The upper border of level IIb was delineated up to the skull base in the comparison group in accordance with the RTOG 0615 guidelines [13]. The upper border of level IIb in the modified group was delineated as the lateral process of the atlas. The difference in CTV delineation and dose distribution between groups were shown in Figs. 1 and 2, respectively.
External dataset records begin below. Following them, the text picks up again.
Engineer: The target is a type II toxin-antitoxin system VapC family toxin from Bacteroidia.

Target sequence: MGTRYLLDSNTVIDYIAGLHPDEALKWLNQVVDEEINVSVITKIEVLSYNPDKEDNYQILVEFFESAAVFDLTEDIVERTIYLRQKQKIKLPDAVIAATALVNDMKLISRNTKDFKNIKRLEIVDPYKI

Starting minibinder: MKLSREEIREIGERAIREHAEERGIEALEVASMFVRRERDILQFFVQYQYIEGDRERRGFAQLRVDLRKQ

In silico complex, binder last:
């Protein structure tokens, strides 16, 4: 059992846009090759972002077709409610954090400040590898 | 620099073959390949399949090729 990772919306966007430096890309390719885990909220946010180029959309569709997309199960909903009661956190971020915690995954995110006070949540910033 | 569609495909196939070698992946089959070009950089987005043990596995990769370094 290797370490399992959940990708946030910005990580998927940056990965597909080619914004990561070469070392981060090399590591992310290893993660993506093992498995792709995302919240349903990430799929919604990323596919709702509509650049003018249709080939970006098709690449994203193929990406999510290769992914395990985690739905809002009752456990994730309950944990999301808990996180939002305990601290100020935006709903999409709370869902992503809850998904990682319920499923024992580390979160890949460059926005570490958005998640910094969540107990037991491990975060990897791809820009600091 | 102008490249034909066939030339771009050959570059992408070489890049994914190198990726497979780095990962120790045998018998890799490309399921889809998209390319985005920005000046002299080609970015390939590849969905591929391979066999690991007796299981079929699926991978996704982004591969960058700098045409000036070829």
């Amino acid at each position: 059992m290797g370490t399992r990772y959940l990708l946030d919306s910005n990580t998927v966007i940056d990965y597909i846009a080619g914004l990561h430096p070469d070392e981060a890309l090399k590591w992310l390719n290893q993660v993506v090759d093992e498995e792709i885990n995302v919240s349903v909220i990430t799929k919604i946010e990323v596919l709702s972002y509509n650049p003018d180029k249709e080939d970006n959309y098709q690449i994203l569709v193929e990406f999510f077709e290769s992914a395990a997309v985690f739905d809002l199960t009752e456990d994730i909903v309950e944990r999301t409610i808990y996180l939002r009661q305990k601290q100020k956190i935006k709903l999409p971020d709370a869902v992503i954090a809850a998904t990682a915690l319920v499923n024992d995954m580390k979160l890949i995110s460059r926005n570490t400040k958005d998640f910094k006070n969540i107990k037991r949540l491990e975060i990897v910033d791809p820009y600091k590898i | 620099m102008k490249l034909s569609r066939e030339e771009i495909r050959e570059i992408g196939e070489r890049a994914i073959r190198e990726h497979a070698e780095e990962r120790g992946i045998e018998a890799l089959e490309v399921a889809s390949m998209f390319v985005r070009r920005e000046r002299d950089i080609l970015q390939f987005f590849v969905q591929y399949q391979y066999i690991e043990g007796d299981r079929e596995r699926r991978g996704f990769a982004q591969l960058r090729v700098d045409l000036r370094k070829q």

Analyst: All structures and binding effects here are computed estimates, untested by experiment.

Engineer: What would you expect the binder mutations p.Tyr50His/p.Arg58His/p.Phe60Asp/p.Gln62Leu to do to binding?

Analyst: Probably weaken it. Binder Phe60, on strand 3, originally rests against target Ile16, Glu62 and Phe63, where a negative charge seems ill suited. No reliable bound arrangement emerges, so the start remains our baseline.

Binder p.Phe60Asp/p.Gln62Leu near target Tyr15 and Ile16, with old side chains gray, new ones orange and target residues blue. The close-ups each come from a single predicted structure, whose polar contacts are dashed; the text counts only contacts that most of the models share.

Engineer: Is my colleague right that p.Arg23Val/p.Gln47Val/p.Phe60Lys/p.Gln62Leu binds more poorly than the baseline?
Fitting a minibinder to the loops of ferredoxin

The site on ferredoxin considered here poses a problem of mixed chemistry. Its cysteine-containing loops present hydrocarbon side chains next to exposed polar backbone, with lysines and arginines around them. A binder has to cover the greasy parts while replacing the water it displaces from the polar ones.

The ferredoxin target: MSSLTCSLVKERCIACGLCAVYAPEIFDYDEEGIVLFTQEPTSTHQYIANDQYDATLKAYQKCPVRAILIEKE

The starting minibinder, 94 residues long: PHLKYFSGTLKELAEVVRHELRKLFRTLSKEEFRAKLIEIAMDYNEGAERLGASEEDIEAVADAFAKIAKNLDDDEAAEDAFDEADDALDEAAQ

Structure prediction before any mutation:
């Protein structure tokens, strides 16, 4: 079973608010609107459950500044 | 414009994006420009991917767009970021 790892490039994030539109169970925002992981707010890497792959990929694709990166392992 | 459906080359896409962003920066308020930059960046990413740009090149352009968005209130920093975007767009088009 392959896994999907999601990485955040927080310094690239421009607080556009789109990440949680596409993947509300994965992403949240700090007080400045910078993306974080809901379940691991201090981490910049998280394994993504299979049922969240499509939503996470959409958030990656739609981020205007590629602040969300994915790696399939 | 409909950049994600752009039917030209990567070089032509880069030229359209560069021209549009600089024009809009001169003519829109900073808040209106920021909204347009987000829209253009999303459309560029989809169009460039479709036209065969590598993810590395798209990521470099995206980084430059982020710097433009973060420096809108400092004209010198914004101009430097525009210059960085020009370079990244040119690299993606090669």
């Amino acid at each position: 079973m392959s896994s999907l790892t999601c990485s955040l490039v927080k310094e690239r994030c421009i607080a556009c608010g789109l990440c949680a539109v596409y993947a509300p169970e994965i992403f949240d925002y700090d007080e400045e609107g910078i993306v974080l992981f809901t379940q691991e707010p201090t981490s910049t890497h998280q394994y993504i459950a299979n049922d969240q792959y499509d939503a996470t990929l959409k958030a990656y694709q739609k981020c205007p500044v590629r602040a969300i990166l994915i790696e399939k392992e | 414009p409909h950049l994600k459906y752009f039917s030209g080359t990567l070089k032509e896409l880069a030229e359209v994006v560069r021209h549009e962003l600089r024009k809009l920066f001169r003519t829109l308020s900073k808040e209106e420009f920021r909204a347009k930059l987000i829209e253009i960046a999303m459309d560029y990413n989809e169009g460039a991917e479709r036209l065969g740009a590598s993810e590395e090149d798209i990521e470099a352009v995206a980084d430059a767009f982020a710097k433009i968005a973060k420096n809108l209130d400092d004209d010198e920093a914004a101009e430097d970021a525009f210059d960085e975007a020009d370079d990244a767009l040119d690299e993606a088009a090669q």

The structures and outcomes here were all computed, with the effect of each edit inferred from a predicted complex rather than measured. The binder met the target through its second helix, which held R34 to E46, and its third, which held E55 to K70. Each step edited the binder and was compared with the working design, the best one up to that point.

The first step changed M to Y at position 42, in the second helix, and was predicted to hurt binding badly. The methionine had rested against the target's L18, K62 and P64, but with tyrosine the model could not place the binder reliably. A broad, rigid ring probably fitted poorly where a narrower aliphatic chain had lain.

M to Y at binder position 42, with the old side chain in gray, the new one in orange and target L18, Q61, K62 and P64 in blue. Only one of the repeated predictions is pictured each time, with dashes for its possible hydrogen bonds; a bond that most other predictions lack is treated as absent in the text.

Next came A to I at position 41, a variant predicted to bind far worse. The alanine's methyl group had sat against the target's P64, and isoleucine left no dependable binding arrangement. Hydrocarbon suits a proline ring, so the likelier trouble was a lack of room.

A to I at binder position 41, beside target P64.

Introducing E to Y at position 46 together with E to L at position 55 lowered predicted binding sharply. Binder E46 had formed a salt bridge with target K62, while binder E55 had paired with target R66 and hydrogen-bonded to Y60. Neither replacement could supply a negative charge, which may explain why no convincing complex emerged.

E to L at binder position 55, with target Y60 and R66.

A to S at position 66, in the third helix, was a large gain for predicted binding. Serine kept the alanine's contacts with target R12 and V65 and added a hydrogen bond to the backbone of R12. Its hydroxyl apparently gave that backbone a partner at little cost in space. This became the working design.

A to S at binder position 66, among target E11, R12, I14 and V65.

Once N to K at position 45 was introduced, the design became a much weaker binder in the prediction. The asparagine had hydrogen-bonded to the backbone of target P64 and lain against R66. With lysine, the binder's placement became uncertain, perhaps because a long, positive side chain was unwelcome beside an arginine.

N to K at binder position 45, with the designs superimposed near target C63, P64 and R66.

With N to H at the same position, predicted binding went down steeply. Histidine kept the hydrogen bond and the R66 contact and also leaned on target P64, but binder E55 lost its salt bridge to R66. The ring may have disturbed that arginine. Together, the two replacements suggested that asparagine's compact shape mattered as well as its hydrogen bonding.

The patients who met the following criteria [12] were treated in the modified group: (1) the primary tumor demonstrated no expansion in the posterior or lateral directions on the ipsilateral side; (2) no positive retropharyngeal lymph nodes were present on the ipsilateral side; (3) on the ipsilateral side, the primary tumor did not invade the carotid sheath area, or did invade the carotid sheath area but demonstrated < 90° of invasion (the degree of contact arch between the tumor and carotid artery was less than 90°); (4) there was no positive lymph node in level II above the cranial edge of the second cervical vertebra (C2); (5) there was no visible lymph node in level II from the skull base to the upper edge of C2.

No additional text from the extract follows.